In regard to this, it's all about terminal and instrumental values. Say I want to eat some pie. There are no specialist bakeries nearby and I don't have the patience to bake one myself right now, so I must deign to visit the supermarket to buy one of theirs. In a simplified decision map, I'll just say this as:
Step 1: Get to store.
Step 2: Buy pie.
Step 3: Eat pie.
Bob's your uncle.
But again, this is incredibly simplistic. For example, how did I get to the store? Did I take my car, did I take my bike, did I inflate the tires on my old bicycle and pedal that over? To any of those, I'll need to accomplish still more steps, the first of which is getting off my lazy bum. But say I took my car. What if, instead of opening the car door like a normal person, I took the thing off with a jackhammer? Well, the utility of that bloody well negative! Negative enough to make the trip to the store for my pie worthwhile? I may **** well want a pie, but I'm going to say probably not. Almost surely not.
Well, how about eating? The steps in that? Getting food and eating it, with the getting portion detailing the methods in which it's procured, prepared, and delivered, because I'm lazy and don't feel like enumerating more steps. Anyway... Yeah. Method of procurement. You're obviously going to hurt some animals, no matter what you do. Even if you have a little garden in your yard, whatever would have eaten those tomatoes is being screwed over because you're eating them instead. The question is whether you value your satisfaction above theirs. The answer is likely going to be an unequivocal yes, the exception of which would be PETA-sponsored animal terrorists, or something.
But that doesn't mean that it's not wrong to deny others existence and sustenance so that you can fulfill both of those yourself. It's bad to hurt things. Always bad. It's really a simple concept. It's one you could be told about by a five-year-old. All that matters is whether you value whatever your terminal value is more than the sum of the instrumental ones. Do I want to live? Well, yes. I want to live more than I want the things feeding me to live, and if you're reading this, you probably do, too.
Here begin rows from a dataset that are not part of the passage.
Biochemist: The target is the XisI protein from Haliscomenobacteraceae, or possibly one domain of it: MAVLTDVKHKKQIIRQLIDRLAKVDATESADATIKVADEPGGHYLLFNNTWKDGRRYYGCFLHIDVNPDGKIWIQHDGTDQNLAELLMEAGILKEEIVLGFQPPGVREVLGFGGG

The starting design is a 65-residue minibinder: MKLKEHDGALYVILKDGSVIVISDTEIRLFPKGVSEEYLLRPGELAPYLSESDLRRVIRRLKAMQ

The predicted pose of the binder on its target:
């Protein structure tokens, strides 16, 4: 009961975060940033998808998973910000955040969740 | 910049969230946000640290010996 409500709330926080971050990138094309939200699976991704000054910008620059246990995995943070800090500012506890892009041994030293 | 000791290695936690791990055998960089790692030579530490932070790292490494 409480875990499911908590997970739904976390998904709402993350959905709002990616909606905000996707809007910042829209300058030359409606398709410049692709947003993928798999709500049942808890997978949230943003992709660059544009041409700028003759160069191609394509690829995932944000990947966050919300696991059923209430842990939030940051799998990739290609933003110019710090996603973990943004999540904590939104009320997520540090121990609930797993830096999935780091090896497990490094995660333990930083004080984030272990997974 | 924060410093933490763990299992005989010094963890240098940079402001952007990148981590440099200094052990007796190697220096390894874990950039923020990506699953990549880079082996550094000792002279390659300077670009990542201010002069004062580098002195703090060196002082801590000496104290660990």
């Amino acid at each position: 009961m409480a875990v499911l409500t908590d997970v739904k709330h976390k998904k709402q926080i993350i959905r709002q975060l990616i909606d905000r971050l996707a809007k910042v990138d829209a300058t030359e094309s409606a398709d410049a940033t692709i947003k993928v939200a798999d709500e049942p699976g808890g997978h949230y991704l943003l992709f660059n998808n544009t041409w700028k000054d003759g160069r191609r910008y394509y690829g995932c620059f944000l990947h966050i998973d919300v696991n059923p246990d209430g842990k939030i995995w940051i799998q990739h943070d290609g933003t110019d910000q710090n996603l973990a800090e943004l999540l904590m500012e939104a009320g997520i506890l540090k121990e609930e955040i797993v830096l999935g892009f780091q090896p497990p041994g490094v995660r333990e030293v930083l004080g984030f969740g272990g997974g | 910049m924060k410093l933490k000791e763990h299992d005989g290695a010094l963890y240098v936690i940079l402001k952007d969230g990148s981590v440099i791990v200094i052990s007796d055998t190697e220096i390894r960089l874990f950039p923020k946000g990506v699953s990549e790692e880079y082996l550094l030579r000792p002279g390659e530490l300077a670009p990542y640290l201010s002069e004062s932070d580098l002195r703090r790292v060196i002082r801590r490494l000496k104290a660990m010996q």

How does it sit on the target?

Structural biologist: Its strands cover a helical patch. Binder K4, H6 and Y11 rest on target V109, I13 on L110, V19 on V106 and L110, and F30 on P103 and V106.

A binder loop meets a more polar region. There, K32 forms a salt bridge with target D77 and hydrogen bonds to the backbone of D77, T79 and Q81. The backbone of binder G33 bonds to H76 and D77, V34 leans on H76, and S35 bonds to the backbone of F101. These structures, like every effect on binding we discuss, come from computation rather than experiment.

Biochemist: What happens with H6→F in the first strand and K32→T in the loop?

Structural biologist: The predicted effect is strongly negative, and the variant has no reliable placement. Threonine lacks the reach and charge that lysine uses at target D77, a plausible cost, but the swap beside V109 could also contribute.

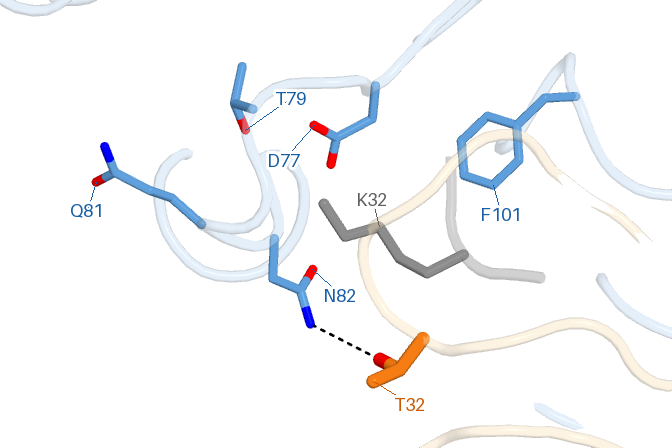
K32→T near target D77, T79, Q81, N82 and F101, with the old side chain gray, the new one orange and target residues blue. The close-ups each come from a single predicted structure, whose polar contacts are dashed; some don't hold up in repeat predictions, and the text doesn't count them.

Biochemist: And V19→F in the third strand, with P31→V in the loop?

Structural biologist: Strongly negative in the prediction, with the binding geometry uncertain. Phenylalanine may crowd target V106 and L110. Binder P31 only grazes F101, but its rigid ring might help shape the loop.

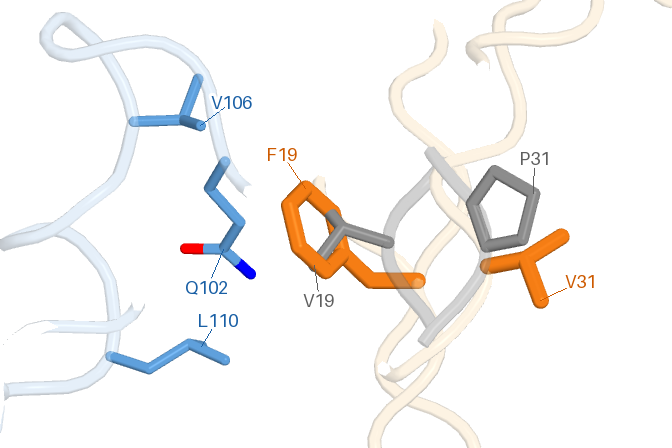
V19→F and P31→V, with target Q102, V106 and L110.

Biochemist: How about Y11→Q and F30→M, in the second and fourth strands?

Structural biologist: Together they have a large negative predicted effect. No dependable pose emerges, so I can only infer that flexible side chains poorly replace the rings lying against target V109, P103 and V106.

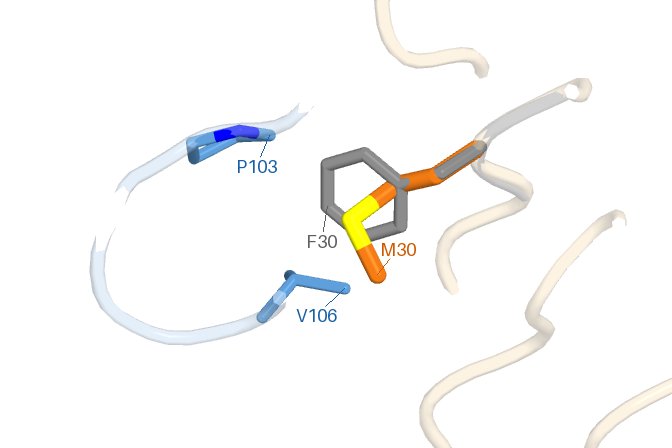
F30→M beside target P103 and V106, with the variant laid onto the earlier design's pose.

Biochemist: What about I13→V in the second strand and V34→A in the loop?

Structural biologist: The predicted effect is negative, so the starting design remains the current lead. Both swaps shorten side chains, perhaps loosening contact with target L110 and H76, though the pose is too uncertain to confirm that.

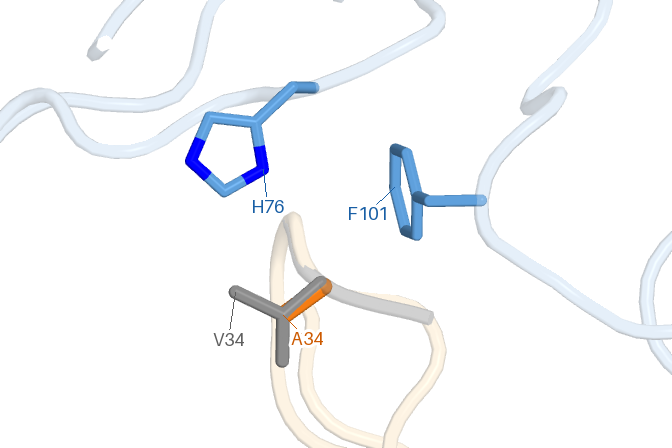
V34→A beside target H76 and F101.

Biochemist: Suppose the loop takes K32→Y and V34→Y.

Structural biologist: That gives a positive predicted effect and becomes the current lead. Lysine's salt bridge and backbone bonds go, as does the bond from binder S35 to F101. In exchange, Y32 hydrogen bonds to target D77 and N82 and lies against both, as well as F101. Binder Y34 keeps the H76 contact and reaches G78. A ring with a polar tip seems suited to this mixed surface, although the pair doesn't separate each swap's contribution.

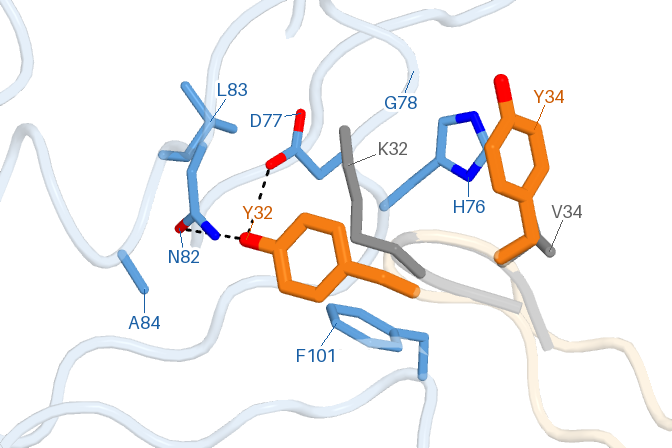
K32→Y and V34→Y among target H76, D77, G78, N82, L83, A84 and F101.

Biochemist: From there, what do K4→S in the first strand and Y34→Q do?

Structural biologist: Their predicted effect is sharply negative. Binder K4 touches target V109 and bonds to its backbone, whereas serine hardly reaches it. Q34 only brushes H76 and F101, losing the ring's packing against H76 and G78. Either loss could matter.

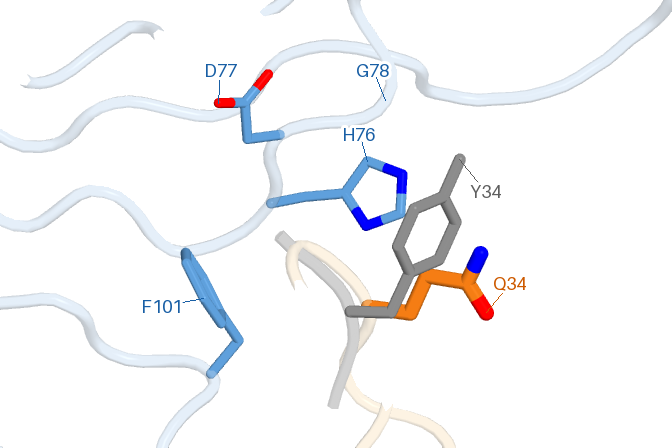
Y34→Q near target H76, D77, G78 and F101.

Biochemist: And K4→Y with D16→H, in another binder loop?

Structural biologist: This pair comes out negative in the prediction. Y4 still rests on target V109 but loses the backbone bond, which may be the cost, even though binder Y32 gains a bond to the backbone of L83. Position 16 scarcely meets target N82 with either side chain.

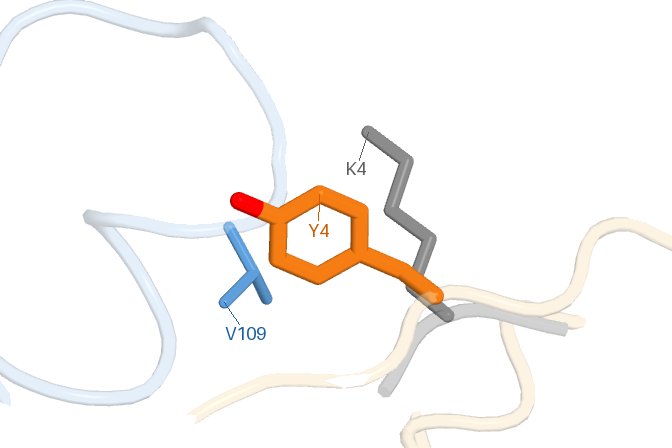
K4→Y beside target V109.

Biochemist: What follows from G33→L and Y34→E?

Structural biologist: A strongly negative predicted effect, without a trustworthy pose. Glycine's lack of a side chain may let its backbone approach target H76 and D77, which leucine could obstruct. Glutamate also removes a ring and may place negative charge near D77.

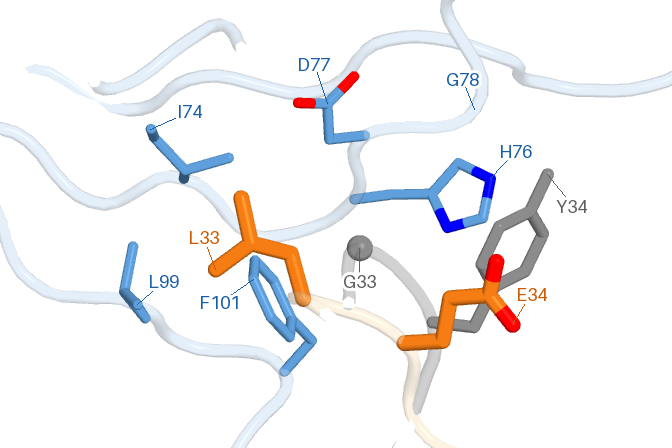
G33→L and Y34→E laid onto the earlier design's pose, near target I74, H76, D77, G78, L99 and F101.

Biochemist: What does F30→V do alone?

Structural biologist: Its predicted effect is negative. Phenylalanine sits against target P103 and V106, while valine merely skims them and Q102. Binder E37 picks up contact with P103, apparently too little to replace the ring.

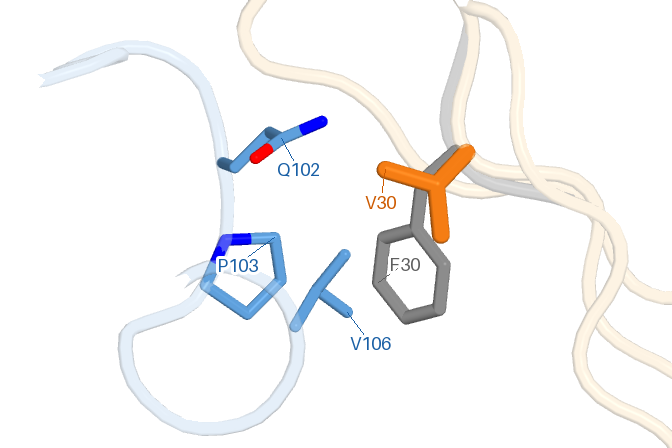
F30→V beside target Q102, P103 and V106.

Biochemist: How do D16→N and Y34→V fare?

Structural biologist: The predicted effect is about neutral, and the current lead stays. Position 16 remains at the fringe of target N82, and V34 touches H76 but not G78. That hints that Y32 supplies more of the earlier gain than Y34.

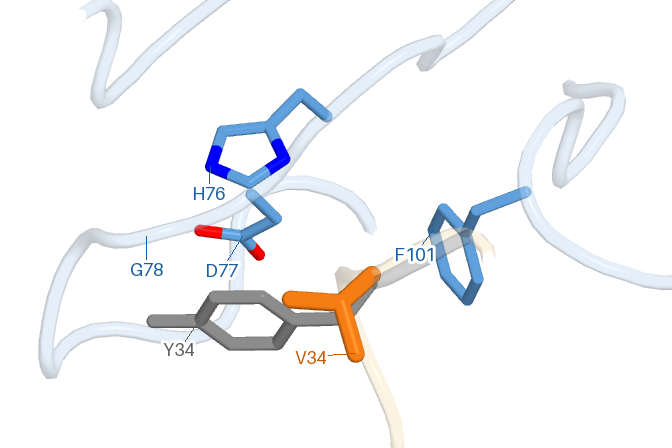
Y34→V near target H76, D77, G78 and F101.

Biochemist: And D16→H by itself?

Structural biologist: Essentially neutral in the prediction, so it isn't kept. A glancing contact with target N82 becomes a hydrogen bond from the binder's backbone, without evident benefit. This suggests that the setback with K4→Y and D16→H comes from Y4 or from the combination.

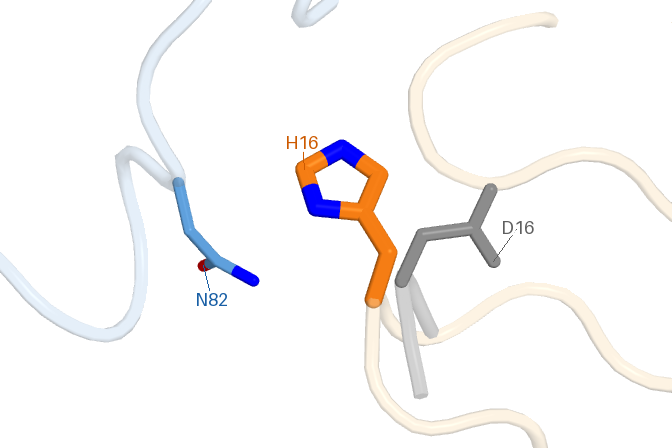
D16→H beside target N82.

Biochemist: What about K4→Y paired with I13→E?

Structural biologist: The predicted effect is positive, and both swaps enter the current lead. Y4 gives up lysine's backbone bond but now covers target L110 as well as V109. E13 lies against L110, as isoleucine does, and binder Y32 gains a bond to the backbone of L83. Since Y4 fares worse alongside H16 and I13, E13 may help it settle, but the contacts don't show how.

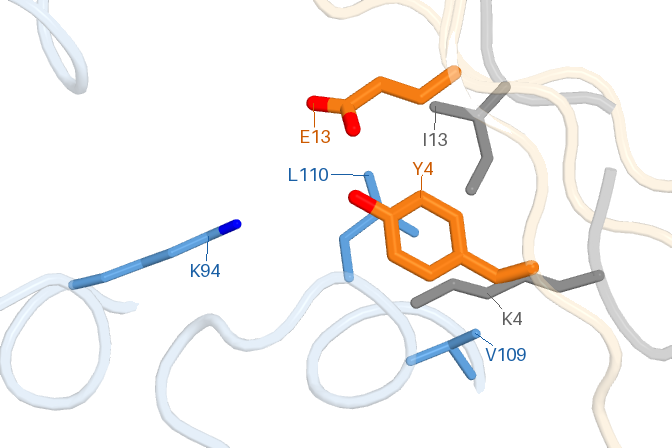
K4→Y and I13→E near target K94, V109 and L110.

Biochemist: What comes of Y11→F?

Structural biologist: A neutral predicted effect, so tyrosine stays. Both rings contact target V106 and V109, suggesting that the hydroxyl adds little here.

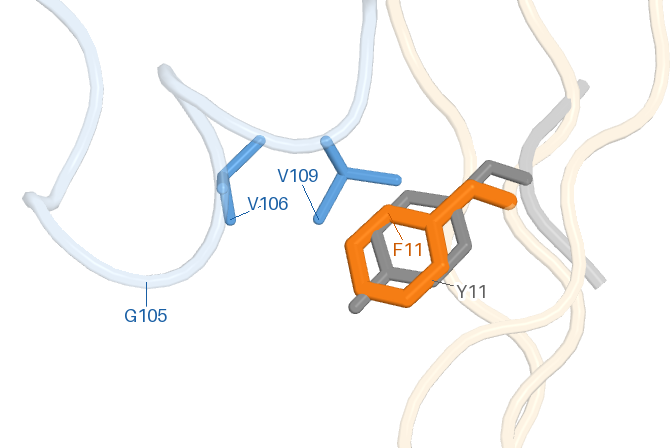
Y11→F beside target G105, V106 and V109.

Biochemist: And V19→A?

I do wish they wouldn't have to die, though. But meh.
I only blabbed about food because that's the only gray area within the sphere of discourse I can imagine at the moment. Everyone knows that if you abuse a creature for no reason other than your own sadistic whims, you're so ****ed in the head your frontal lobe must resemble a knob-end, and you probably shouldn't play any Pokémon games. That and how draft animals are only being abused if they're explicitly being abused.